186 In the alternative, Sanofi posits possible solutions, namely:
(1) Alphapharm could make a claim on the undertaking as to damages in due course if it wishes to contend that the fact that the unamended claims were invalid meant the interlocutory injunction was wrongly granted, which could be considered by the Court at that stage if the Court considered it a legitimate argument.
(2) The grant of the interlocutory relief could be made conditional on the amendment application being dealt with at the final hearing, which would enable the unamended claims to remain in place and their validity to be determined.

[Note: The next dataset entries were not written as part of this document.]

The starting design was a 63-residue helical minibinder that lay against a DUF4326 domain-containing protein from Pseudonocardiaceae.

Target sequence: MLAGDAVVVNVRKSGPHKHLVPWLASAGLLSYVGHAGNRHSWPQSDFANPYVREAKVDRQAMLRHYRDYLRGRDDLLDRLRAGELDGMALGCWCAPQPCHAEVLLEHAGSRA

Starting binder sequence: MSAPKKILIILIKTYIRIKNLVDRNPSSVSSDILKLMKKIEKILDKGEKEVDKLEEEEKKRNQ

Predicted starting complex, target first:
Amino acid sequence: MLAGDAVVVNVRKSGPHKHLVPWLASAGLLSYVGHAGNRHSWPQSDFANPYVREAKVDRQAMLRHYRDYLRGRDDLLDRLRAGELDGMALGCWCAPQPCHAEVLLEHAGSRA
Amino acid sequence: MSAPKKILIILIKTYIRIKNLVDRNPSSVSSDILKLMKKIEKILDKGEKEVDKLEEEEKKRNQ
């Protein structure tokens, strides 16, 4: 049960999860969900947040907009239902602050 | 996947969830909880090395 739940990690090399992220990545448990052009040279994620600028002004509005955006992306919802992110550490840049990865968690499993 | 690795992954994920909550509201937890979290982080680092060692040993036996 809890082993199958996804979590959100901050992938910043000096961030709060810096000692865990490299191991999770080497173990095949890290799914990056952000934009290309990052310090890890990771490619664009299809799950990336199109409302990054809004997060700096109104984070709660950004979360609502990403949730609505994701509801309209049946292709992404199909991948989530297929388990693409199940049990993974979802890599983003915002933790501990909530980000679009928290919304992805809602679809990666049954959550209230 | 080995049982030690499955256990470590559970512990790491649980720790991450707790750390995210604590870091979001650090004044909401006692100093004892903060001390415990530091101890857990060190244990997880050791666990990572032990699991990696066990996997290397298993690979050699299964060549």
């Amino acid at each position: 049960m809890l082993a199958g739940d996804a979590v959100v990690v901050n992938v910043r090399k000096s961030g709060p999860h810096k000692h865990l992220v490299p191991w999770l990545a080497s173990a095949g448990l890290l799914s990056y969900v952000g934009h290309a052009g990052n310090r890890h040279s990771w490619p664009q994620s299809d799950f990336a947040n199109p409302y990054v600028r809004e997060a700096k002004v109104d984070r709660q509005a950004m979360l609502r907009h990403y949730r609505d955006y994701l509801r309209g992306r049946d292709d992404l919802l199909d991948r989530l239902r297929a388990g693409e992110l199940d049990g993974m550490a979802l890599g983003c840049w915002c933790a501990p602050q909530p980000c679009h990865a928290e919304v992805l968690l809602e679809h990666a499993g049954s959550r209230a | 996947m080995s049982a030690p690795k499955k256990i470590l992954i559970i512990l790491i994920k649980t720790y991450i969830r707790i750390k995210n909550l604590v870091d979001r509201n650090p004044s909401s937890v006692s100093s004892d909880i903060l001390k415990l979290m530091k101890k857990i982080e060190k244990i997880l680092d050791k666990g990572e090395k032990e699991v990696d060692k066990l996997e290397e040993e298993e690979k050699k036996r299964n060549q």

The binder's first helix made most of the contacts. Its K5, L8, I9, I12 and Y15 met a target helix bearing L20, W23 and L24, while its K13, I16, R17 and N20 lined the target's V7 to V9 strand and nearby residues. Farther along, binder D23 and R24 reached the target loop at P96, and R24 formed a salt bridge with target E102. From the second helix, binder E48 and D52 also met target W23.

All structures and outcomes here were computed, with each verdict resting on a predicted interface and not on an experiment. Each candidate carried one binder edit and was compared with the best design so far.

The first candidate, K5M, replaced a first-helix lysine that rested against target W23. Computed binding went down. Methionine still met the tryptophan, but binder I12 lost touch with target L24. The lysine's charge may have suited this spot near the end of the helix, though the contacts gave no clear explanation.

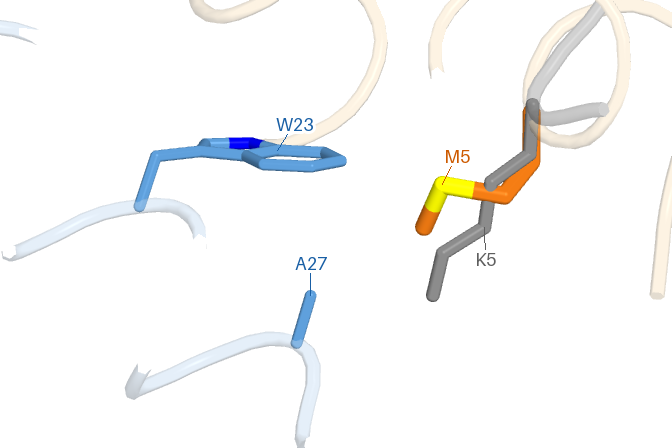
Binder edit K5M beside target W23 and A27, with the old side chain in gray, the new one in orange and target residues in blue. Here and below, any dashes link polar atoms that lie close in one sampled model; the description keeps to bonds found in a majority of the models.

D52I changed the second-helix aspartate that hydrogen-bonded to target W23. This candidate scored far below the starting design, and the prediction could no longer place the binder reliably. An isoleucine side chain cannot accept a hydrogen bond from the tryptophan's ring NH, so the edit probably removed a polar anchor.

(3) The grant of the interlocutory relief could be made conditional on the unamended version of claim 1 being retained, with the addition of a further dependent claim having the additional feature sought by the amendment application, so as to enable Alphapharm to test the validity of the unamended claim at final hearing.
(4) That the interlocutory injunction orders be revisited upon the granting of the amendment application.
187 It is not necessary for me to resolve these matters in light of the conclusion that I have reached that the interlocutory injunction be refused. However, in my view, the present case is distinguishable from Molnlycke where there was an unequivocal abandonment on the part of the applicant for interlocutory relief of the claims in their unamended form; Molnlycke at 491. Sanofi does not abandon its present claims. Furthermore, one or other of options (2) - (4) could provide solutions to the question of the entitlement of Alphapharm to relief on the basis of its undertaking as to damages.